**YOUR INSTRUCTIONS:** Which lines in the records below contain the word "nanobody"? Copy each of them.

[Extracted data entries]
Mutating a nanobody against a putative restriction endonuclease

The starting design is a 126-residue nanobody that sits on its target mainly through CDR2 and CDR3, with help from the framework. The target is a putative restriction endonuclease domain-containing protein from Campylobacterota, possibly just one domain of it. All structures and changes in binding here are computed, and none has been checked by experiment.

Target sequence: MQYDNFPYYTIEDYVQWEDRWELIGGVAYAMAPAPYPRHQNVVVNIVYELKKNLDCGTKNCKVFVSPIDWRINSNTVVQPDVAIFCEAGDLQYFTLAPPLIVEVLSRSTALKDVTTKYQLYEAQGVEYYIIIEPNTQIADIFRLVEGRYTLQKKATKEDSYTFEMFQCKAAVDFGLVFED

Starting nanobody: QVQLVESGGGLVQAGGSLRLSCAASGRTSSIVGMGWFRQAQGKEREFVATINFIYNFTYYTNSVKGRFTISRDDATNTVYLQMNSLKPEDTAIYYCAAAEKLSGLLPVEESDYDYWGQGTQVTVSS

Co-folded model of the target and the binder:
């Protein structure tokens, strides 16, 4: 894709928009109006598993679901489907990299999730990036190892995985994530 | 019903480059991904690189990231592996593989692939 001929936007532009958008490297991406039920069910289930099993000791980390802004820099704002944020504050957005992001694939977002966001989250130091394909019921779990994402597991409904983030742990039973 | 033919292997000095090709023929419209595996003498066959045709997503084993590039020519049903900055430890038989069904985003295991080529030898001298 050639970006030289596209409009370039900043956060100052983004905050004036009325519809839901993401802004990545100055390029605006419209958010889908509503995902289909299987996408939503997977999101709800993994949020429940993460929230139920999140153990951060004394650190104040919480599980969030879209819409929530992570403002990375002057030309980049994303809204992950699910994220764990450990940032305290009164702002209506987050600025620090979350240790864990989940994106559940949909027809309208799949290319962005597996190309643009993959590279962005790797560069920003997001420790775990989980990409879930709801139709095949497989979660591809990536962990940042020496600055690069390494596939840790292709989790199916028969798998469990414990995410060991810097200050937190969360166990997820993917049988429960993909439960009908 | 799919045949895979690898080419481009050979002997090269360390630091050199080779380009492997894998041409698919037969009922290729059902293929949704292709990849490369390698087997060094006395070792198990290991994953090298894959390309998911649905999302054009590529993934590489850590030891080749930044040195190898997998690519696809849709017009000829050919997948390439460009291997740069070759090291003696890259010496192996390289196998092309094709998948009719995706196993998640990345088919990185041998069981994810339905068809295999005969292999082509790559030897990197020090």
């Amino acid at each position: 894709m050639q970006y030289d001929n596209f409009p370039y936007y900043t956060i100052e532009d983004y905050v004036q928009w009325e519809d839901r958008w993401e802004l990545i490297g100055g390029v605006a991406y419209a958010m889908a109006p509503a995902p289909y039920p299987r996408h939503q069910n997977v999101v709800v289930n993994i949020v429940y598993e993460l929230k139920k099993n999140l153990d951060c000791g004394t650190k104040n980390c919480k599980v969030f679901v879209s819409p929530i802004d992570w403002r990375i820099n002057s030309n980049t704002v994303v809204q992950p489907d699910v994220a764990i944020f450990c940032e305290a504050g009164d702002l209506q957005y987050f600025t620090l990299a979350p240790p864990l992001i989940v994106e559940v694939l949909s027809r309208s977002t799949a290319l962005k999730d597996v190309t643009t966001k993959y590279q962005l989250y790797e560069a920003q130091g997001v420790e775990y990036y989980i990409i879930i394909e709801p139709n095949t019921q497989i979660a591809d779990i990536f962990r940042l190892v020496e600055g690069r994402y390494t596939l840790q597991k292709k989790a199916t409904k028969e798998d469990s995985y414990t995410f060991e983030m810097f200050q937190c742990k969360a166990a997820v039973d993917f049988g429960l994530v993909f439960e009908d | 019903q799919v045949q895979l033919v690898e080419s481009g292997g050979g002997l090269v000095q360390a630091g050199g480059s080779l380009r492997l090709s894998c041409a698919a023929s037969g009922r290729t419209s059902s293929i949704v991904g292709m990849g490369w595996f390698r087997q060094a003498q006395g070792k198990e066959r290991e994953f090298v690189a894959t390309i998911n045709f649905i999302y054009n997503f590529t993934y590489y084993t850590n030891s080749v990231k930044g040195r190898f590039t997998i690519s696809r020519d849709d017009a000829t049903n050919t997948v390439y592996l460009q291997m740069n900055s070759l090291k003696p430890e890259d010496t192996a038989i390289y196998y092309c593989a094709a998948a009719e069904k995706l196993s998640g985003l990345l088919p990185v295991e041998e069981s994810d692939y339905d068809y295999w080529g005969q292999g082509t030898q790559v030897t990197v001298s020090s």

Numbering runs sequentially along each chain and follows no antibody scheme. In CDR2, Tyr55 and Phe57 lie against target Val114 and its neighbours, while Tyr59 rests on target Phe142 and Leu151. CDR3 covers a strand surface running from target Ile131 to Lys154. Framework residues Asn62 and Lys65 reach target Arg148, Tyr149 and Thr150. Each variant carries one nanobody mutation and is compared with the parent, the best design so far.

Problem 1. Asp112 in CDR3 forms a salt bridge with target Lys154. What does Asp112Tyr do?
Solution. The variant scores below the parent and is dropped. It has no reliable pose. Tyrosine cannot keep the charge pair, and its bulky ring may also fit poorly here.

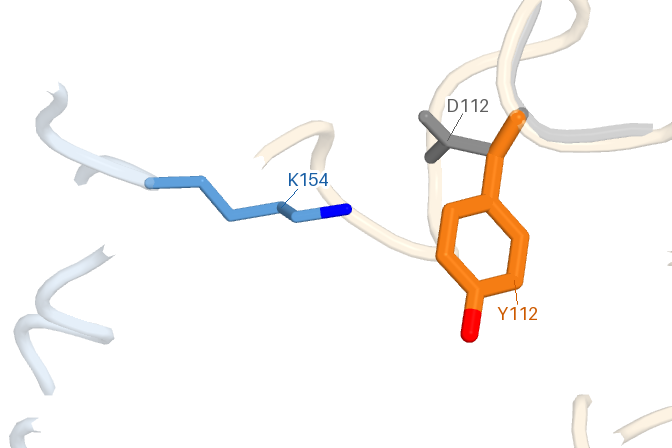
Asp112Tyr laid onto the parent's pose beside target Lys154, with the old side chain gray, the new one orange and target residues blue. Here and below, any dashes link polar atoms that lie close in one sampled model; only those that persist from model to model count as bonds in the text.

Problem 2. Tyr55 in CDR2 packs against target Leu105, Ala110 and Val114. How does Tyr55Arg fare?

**EXPECTED ANSWER:**
Mutating a nanobody against a putative restriction endonuclease
The starting design is a 126-residue nanobody that sits on its target mainly through CDR2 and CDR3, with help from the framework. The target is a putative restriction endonuclease domain-containing protein from Campylobacterota, possibly just one domain of it. All structures and changes in binding here are computed, and none has been checked by experiment.
Starting nanobody: QVQLVESGGGLVQAGGSLRLSCAASGRTSSIVGMGWFRQAQGKEREFVATINFIYNFTYYTNSVKGRFTISRDDATNTVYLQMNSLKPEDTAIYYCAAAEKLSGLLPVEESDYDYWGQGTQVTVSS
Numbering runs sequentially along each chain and follows no antibody scheme. In CDR2, Tyr55 and Phe57 lie against target Val114 and its neighbours, while Tyr59 rests on target Phe142 and Leu151. CDR3 covers a strand surface running from target Ile131 to Lys154. Framework residues Asn62 and Lys65 reach target Arg148, Tyr149 and Thr150. Each variant carries one nanobody mutation and is compared with the parent, the best design so far.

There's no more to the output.